PROVIDED DATA.
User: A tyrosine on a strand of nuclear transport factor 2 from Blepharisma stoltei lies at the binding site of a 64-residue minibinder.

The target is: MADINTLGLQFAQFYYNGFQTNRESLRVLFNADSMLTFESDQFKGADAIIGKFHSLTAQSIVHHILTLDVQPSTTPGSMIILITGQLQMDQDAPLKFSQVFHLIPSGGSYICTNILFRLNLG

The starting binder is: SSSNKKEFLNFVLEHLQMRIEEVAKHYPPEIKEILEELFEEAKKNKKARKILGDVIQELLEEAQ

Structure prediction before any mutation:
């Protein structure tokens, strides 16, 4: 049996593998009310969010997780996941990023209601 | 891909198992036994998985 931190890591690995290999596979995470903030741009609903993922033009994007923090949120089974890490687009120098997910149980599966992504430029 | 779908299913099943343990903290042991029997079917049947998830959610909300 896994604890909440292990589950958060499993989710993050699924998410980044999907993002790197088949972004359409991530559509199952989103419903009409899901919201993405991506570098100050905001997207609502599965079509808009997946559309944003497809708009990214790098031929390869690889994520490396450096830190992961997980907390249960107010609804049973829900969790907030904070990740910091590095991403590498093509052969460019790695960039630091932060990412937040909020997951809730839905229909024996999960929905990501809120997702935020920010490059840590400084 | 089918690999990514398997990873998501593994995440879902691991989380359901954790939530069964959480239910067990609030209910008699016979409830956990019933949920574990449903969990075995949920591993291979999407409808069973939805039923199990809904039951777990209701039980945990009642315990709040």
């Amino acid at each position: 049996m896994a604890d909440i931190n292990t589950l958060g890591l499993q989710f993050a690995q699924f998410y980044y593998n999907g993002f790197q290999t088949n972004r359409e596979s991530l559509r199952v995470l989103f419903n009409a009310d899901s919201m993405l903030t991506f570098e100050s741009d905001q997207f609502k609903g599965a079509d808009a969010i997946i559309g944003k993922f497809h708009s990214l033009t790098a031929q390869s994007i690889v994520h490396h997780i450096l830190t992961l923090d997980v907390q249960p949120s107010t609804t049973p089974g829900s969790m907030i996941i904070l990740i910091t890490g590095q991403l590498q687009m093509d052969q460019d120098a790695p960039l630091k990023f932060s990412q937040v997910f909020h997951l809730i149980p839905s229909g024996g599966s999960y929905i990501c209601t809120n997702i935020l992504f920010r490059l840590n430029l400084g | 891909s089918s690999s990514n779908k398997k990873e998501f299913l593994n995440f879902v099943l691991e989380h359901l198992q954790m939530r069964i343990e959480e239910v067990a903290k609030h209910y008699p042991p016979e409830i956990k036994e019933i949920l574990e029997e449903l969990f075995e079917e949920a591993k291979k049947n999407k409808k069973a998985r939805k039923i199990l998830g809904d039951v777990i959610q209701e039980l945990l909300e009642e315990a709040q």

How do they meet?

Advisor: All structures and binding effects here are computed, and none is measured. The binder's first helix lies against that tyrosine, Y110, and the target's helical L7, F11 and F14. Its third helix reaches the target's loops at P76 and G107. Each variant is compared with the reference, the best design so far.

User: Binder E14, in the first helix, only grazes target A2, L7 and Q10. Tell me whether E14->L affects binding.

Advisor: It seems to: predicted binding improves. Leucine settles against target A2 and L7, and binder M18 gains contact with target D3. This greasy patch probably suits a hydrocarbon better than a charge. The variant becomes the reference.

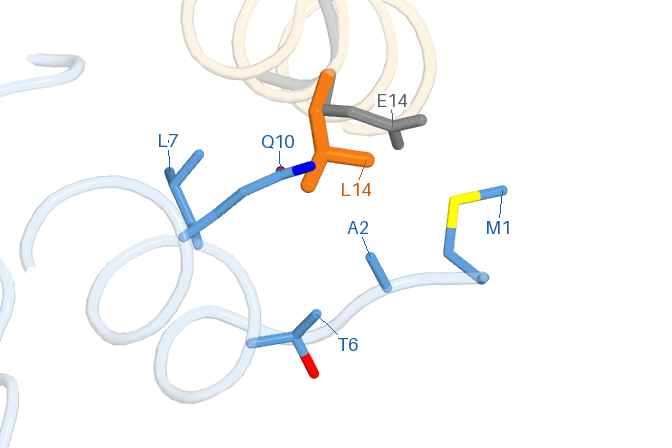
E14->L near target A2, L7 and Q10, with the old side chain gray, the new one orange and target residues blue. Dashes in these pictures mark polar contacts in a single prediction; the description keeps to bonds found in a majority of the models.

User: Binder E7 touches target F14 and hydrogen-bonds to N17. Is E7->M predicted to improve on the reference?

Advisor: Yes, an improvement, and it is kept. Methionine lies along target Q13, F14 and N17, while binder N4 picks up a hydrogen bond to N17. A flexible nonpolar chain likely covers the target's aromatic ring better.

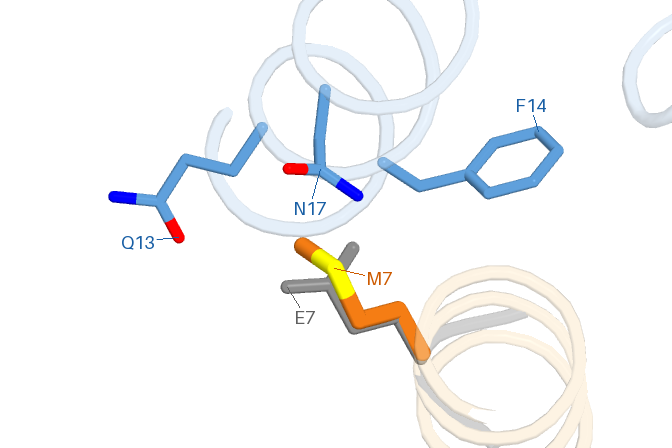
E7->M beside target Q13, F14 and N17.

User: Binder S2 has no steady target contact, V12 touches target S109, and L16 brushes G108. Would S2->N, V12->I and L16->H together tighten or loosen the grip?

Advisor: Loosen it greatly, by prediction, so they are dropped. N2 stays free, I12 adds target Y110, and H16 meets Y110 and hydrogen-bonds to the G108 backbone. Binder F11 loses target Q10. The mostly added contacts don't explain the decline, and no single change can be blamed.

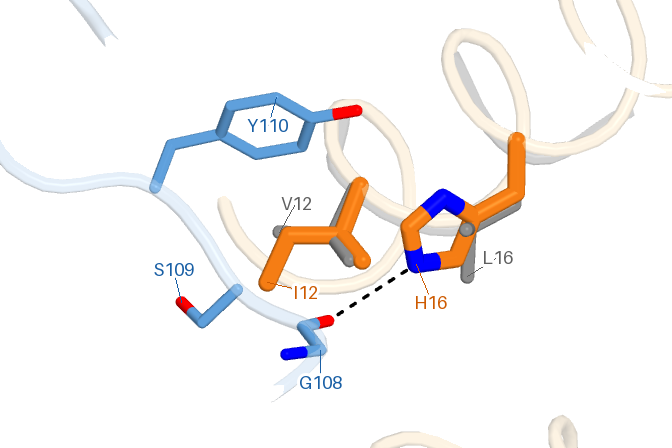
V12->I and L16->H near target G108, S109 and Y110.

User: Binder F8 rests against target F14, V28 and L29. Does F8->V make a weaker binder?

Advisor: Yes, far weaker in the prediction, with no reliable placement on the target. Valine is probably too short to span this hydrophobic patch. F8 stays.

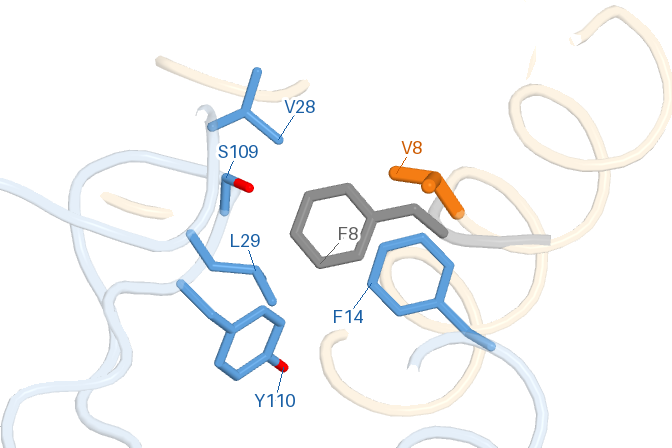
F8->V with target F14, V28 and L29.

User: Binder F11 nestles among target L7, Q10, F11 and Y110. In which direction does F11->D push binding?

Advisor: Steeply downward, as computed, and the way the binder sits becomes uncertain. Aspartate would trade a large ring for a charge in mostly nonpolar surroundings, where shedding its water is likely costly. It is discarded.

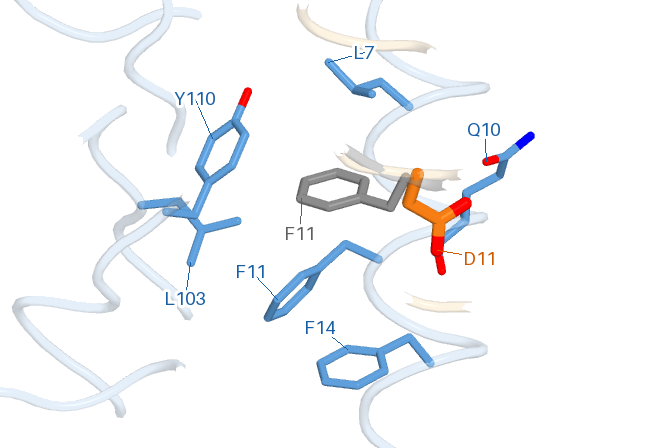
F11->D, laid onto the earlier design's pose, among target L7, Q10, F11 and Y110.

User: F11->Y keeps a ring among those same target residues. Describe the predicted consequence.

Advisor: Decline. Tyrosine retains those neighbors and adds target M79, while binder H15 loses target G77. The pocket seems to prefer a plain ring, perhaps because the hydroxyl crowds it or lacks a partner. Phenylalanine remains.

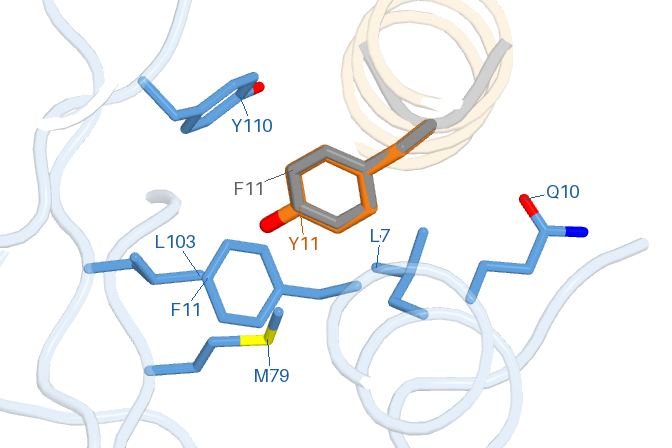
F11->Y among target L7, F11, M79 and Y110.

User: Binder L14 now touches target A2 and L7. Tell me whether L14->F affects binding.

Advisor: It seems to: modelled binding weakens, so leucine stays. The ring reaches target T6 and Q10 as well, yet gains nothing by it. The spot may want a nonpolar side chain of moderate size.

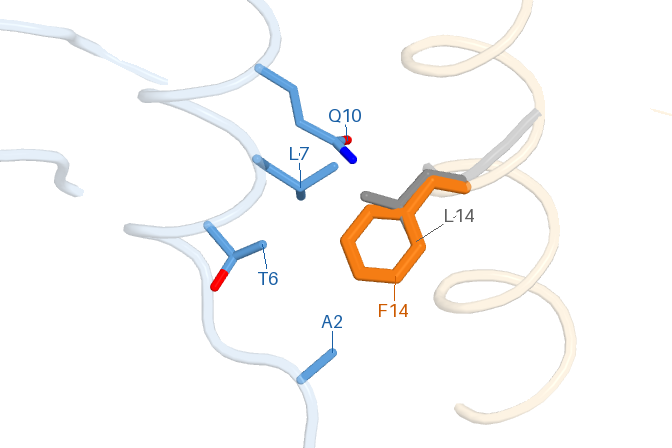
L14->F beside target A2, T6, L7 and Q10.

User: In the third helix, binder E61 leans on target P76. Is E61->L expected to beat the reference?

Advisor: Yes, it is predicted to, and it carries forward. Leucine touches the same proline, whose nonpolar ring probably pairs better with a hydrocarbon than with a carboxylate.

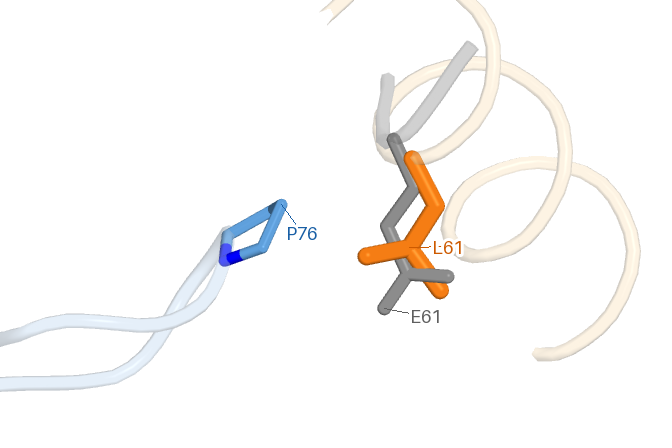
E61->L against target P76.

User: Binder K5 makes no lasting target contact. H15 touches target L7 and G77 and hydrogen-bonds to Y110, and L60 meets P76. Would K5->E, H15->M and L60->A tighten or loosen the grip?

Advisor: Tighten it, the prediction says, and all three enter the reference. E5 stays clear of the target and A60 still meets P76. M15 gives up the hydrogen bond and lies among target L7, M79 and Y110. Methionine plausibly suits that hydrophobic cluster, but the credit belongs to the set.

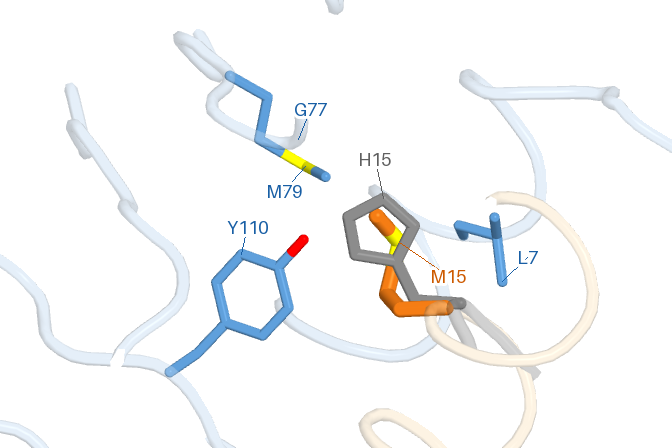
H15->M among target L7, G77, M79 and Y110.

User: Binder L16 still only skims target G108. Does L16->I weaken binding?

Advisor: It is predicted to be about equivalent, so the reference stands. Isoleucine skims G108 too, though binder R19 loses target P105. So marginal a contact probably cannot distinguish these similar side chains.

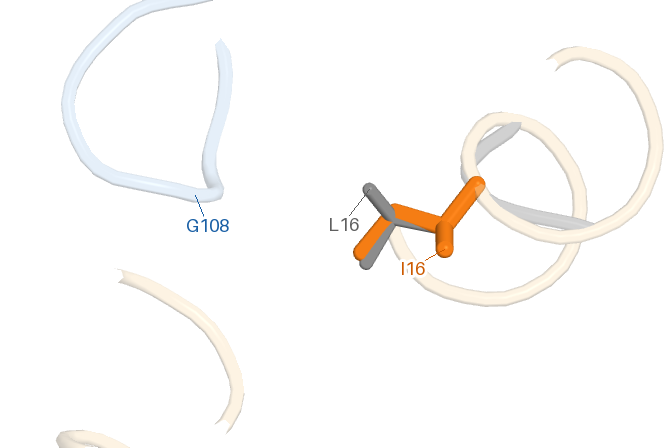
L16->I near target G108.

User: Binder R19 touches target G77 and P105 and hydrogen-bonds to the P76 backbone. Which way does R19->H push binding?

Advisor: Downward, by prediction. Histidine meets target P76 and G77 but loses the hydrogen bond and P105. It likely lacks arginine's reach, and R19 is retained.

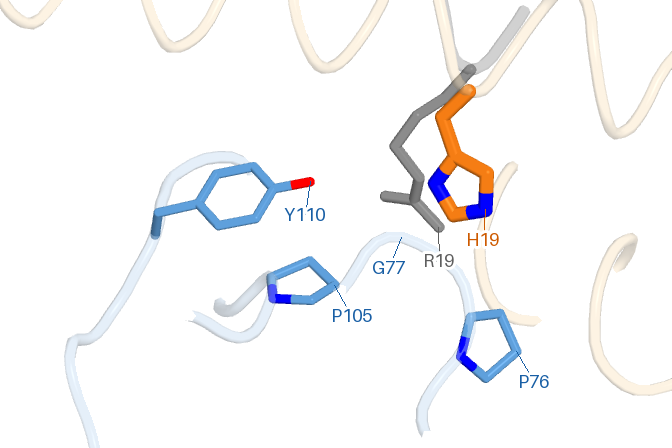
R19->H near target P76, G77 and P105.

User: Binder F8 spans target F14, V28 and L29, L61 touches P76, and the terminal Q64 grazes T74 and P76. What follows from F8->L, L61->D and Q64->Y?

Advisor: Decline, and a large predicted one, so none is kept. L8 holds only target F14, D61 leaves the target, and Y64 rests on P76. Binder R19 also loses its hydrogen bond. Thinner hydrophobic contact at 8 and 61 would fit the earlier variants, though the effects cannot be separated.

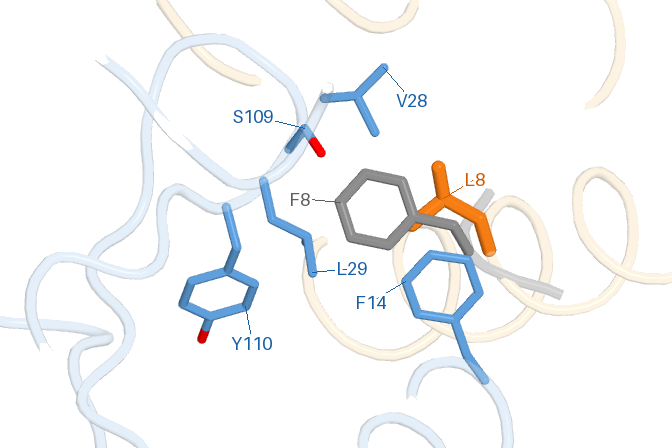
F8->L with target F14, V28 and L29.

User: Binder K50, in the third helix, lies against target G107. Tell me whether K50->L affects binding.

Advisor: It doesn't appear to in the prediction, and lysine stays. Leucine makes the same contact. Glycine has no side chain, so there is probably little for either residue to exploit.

EXERCISE DIRECTIONS.
In the entries above, count the lines that include "those" and write nothing but that number.

TASK SOLUTION.
2